When your PDF workflow centers on getting documents signed — contracts, agreements, NDAs — Documenso provides a full e-signature platform. Upload a PDF, place signature fields visually, send signing links via email, and receive signed documents with complete audit trails. No account required for signers.

Pros:

  • Modern, polished signing interface
  • Legally valid electronic signatures
  • Audit trail with timestamps and IP addresses
  • API for programmatic signing workflows
  • Self-hosted with full data ownership

Cons:

  • Only handles signing — no merge, split, or conversion tools
  • Requires Node.js + PostgreSQL deployment
  • Newer project (less battle-tested than DocuSign)

Best for: Businesses that need a self-hosted DocuSign or HelloSign replacement for contract signing workflows.

[Read our full guide: How to Self-Host Documenso]

4. DocuSeal — Best for Template-Based Signing

DocuSeal shines when you send the same document for signing repeatedly — employment contracts, NDAs, onboarding forms, waivers.

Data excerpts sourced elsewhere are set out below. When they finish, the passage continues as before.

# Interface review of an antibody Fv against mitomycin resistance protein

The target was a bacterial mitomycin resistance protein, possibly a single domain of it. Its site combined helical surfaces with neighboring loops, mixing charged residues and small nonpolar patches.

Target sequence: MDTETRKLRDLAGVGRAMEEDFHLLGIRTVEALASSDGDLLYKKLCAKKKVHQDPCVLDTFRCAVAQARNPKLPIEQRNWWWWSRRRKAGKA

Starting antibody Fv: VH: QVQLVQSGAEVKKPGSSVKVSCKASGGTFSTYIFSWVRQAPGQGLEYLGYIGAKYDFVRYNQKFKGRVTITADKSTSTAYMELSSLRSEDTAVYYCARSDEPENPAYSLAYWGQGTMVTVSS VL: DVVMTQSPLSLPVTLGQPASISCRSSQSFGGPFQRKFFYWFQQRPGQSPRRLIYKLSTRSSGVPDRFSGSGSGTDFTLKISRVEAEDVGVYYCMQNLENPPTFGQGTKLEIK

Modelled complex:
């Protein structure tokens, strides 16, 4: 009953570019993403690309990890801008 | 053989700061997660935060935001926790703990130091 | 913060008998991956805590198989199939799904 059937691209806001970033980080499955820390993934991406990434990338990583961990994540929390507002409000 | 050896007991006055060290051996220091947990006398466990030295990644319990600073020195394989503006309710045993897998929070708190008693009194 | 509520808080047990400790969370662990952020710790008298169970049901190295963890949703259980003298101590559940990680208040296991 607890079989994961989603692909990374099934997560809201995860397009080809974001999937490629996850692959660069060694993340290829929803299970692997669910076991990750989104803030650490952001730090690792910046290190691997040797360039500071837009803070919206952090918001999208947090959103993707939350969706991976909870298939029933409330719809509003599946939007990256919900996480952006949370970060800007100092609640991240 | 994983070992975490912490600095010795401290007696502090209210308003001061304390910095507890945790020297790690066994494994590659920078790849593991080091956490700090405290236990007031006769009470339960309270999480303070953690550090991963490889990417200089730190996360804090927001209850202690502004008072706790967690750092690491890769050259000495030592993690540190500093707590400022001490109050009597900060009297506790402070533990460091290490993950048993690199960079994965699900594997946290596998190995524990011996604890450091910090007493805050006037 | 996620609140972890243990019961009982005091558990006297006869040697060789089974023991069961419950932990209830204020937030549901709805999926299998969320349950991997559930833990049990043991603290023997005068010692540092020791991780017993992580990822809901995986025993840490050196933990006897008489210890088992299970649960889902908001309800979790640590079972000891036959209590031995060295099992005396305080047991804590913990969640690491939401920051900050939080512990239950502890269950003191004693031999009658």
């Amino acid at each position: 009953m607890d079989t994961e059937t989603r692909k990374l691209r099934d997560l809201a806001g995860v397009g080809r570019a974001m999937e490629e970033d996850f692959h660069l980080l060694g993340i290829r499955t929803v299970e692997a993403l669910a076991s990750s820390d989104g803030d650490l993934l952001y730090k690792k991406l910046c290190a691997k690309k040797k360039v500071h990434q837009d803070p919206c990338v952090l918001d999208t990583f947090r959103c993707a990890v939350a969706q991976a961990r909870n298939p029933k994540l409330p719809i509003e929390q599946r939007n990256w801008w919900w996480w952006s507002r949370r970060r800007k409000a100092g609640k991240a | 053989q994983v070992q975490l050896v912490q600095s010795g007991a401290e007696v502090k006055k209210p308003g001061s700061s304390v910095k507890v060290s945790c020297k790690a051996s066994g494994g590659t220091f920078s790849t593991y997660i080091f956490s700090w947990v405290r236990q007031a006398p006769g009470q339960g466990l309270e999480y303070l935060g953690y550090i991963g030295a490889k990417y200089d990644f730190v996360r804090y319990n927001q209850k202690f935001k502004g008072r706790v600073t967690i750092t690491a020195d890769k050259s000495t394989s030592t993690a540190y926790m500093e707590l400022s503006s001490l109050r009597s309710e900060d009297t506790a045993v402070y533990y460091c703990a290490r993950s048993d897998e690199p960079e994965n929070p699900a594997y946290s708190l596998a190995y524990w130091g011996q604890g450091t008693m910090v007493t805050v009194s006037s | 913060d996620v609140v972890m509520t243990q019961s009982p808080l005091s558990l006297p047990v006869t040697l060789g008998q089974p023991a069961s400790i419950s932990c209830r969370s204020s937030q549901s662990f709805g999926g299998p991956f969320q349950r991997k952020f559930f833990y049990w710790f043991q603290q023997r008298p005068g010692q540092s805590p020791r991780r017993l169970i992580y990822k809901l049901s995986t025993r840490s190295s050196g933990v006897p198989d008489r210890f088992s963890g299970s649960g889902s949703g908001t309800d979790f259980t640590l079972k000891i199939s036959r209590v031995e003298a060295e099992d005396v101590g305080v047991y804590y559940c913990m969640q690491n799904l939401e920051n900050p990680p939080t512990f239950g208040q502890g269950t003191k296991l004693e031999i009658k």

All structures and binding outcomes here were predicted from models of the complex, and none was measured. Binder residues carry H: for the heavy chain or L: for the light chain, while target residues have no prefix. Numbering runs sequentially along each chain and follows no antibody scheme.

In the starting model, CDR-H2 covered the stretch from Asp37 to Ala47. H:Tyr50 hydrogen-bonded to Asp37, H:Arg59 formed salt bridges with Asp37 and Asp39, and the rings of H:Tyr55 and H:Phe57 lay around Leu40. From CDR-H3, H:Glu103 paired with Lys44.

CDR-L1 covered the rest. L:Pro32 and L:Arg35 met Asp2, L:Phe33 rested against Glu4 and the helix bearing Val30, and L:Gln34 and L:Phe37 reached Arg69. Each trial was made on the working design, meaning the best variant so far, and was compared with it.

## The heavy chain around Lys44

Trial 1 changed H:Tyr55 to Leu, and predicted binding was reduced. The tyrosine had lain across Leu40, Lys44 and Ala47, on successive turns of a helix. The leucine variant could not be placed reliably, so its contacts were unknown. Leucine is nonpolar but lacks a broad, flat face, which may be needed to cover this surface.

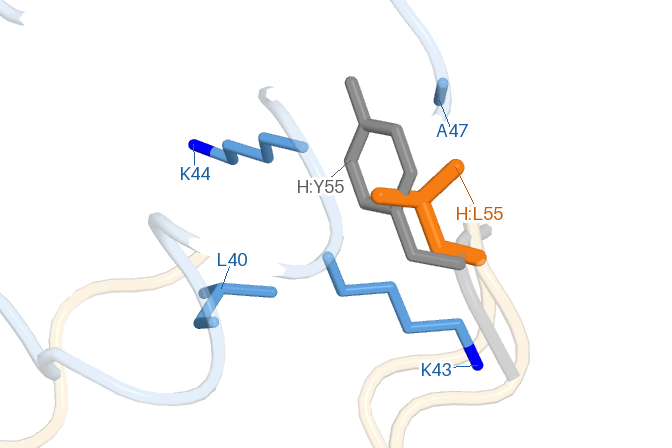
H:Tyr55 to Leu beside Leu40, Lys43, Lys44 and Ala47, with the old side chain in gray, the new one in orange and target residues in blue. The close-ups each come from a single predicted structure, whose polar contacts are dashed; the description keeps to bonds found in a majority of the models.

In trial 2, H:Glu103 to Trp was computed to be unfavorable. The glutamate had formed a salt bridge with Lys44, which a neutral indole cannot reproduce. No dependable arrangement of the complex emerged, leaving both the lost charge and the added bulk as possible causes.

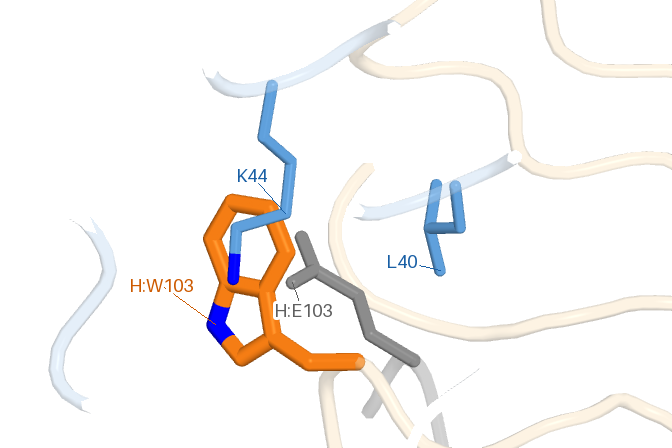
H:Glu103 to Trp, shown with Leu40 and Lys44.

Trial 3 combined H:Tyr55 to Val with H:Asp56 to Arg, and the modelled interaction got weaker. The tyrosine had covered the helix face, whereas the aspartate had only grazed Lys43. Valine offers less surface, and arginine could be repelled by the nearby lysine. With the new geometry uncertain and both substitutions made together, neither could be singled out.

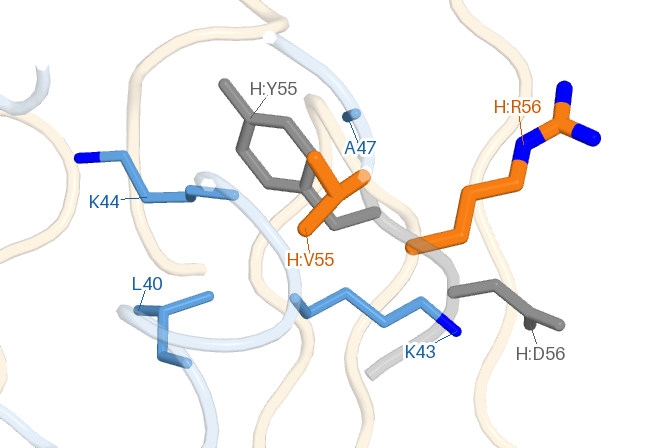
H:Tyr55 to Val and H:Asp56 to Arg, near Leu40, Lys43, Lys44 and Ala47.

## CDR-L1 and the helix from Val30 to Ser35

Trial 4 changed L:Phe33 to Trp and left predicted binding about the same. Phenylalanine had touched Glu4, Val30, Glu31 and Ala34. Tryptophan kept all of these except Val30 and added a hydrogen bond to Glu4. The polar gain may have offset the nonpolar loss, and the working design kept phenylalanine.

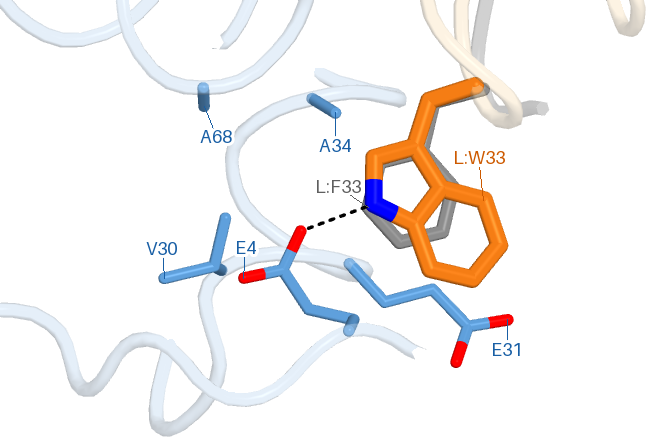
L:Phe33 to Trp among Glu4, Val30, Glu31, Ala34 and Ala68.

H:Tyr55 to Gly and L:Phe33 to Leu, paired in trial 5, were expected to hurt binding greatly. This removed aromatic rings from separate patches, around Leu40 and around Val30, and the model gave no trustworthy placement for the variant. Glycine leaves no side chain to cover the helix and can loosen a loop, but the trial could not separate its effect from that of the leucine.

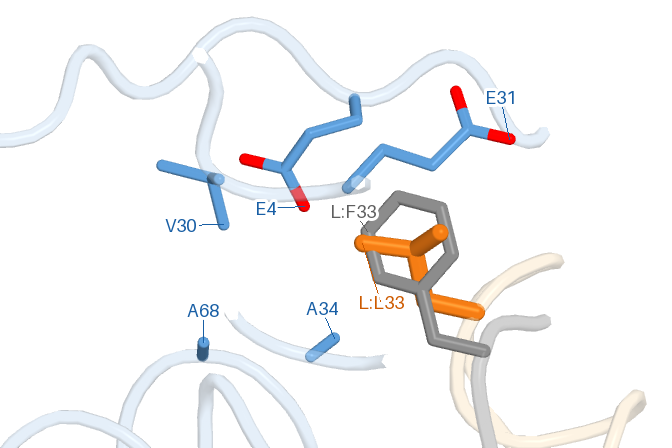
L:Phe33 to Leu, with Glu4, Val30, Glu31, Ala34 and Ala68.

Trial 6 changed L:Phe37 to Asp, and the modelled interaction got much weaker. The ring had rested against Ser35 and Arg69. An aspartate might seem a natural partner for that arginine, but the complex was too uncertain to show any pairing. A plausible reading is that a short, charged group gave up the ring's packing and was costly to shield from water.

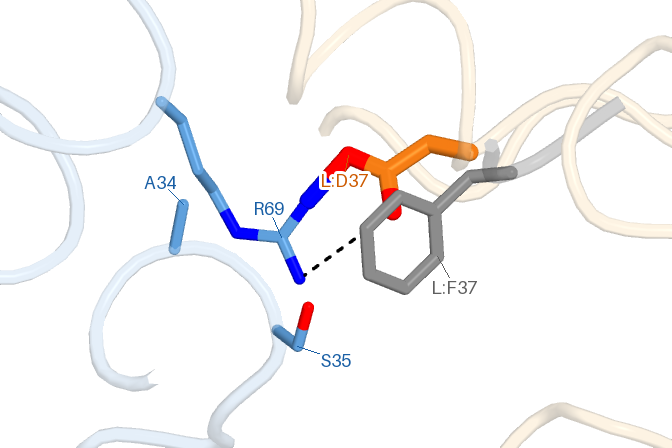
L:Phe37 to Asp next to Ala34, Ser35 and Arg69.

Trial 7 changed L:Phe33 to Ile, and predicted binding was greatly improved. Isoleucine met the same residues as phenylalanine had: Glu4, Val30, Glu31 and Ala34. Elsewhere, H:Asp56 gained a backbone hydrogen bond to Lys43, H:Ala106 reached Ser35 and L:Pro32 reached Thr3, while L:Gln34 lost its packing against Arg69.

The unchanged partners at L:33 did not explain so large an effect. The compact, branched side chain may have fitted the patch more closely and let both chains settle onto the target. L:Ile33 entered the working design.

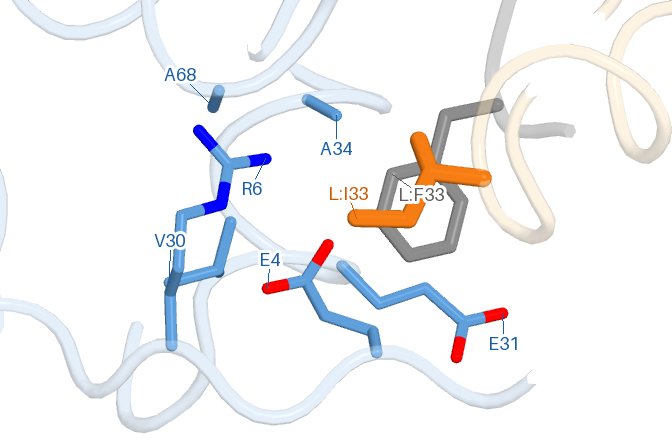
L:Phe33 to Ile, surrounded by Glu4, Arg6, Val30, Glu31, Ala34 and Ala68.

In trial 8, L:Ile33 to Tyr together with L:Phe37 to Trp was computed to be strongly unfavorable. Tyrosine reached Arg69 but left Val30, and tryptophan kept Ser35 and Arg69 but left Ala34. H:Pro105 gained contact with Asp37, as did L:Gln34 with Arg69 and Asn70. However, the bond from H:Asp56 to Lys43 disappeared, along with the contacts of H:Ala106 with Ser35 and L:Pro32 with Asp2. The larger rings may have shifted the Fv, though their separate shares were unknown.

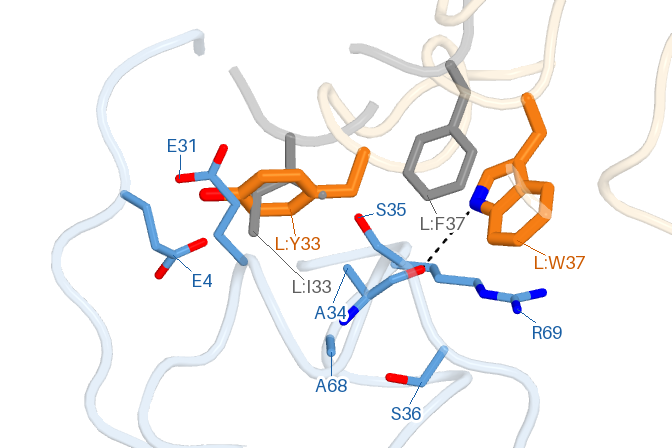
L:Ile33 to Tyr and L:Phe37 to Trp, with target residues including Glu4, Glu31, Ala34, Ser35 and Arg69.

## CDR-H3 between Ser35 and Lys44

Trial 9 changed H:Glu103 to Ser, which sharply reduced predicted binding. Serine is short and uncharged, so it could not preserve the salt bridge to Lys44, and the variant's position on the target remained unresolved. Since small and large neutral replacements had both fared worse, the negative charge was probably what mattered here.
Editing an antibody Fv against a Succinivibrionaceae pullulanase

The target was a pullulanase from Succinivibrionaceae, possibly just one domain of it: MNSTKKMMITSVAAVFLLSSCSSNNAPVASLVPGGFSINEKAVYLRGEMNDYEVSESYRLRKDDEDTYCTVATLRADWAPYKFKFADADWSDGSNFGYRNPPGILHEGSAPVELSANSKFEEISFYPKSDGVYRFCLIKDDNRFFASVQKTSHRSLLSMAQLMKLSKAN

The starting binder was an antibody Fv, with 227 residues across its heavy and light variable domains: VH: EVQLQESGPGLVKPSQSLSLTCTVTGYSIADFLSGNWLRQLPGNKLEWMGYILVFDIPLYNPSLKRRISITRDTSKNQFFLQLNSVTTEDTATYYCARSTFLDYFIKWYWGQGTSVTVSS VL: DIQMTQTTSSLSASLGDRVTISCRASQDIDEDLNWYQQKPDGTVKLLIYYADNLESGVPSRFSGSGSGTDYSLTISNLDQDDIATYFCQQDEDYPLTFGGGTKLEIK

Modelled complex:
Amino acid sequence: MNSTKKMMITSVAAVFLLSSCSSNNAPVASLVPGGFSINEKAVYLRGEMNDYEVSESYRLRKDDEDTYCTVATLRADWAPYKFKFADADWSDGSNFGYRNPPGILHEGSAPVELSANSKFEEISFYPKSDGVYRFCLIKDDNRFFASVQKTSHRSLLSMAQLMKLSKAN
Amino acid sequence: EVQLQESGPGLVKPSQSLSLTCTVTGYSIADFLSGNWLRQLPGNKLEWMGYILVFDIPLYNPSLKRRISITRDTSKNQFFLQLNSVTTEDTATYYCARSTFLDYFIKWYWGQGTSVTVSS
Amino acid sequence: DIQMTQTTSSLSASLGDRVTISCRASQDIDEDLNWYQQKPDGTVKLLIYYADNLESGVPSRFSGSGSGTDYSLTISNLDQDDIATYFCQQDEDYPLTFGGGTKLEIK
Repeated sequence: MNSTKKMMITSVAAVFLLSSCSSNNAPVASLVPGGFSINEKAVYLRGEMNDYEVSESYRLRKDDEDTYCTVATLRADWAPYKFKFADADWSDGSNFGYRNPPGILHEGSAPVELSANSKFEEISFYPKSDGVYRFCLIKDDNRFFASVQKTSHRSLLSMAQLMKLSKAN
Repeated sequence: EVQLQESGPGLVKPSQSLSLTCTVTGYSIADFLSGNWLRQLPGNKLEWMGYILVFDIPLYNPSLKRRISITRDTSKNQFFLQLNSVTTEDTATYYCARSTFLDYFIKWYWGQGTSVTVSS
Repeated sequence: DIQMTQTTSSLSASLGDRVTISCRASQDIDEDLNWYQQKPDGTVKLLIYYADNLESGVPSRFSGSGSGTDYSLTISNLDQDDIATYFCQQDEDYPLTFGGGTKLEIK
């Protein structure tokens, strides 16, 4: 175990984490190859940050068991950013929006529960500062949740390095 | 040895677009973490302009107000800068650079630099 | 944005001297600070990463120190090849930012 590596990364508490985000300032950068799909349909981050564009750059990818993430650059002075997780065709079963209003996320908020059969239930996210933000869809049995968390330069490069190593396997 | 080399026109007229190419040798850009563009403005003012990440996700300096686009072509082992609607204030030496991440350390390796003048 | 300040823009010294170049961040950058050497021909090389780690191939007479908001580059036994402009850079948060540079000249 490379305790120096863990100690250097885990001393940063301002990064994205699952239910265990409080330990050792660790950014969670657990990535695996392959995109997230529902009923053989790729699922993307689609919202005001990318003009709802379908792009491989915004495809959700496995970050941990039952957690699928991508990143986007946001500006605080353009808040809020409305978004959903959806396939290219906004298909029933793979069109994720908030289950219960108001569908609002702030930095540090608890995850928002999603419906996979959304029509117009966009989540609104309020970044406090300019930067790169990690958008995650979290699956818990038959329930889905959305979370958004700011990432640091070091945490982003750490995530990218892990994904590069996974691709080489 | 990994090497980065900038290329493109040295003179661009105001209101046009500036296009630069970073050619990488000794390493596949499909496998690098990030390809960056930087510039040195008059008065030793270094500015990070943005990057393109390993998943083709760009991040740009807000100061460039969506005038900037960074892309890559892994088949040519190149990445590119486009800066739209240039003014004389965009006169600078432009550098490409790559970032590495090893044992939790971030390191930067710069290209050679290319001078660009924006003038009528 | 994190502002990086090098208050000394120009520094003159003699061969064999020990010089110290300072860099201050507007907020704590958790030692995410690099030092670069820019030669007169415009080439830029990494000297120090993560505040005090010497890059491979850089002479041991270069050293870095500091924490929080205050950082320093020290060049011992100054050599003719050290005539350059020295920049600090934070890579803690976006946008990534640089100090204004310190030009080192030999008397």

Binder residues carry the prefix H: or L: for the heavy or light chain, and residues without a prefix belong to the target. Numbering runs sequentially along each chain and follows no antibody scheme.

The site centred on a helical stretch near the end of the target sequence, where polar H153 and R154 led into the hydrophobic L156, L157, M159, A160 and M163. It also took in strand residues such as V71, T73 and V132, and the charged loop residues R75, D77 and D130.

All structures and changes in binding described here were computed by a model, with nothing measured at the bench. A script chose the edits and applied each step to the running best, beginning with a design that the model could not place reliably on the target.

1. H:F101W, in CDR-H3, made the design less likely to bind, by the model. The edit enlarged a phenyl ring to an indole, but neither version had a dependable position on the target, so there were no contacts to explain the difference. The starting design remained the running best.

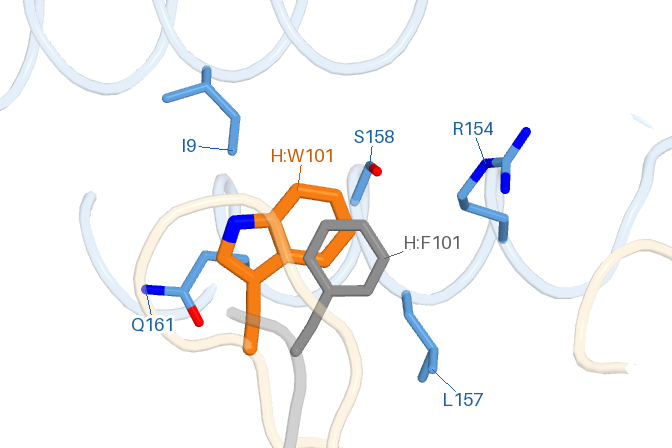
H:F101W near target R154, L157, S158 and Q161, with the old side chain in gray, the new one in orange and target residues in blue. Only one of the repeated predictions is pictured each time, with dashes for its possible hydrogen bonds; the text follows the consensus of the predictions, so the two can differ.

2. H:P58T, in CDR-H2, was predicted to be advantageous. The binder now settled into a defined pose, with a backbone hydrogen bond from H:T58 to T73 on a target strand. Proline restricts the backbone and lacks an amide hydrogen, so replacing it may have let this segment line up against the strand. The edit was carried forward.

Its template system lets you build once and send to many, with custom branding, automatic reminders, and bulk sending. It's more focused on high-volume, repeatable signing workflows than Documenso.

Pros:

  • Template-first design for repeatable documents
  • Bulk sending to multiple signers
  • Custom branding on signing pages
  • Built-in form builder for field placement
  • API with webhook notifications

Cons:

  • Less polished UI than Documenso for one-off signing
  • Template management adds complexity for simple use cases
  • Ruby on Rails stack may be unfamiliar for debugging

Best for: HR departments, legal teams, and businesses with standardized documents that need many signatures.

[Read our full guide: How to Self-Host DocuSeal]

5. LibreOffice CLI — Best for Format Conversion

If your primary PDF need is converting between formats — DOCX to PDF, spreadsheets to PDF, HTML to PDF — LibreOffice's headless mode is the most capable converter available. Run it in Docker, pipe in files, get PDFs out. Many other tools (including Stirling-PDF) use LibreOffice under the hood for their conversion features.

Pros:

  • Supports 100+ file formats
  • Highest-fidelity DOCX-to-PDF conversion in the open-source world
  • Scriptable and automatable
  • Can run alongside other services as a conversion microservice

Cons:

  • Command-line only — no web UI
  • Large image size (~1 GB)
  • Not a general PDF toolkit — conversion only

Best for: Developers and automation workflows that need reliable, scriptable format conversion.

Full Comparison Table

Feature Stirling-PDF Paperless-ngx Documenso DocuSeal LibreOffice CLI
Merge PDFs Yes No No No No
Split PDFs Yes No No No No
Compress PDFs Yes No No No No
OCR Yes Yes No No No
Document signing Basic No Full Full No
Format conversion Yes No No No Yes
Document management No Yes No No No
Full-text search No Yes No No No
Auto-tagging No Yes (ML) No No No
Batch processing Yes Yes No Yes Yes
API Yes Yes Yes Yes Yes
Web UI Yes Yes Yes Yes No
Min RAM 256 MB 1 GB 512 MB 512 MB 256 MB
Docker containers 1 4 2-3 2-3 1
License AGPL-3.0 GPL-3.0 AGPL-3.0 AGPL-3.0 MPL-2.0

How We Evaluated

We evaluated each tool on five criteria:

  1. Feature coverage — how many common PDF operations it handles
  2. Deployment simplicity — containers, dependencies, configuration complexity
  3. Resource efficiency — RAM and CPU usage on a typical server
  4. Active development — commit frequency, release cadence, community size
  5. Self-hosting fit — how well it works for privacy-focused, server-side PDF processing

Each tool fills a different niche. The right choice depends on whether you need general PDF editing (Stirling-PDF), document organization (Paperless-ngx), e-signatures (Documenso/DocuSeal), or format conversion (LibreOffice).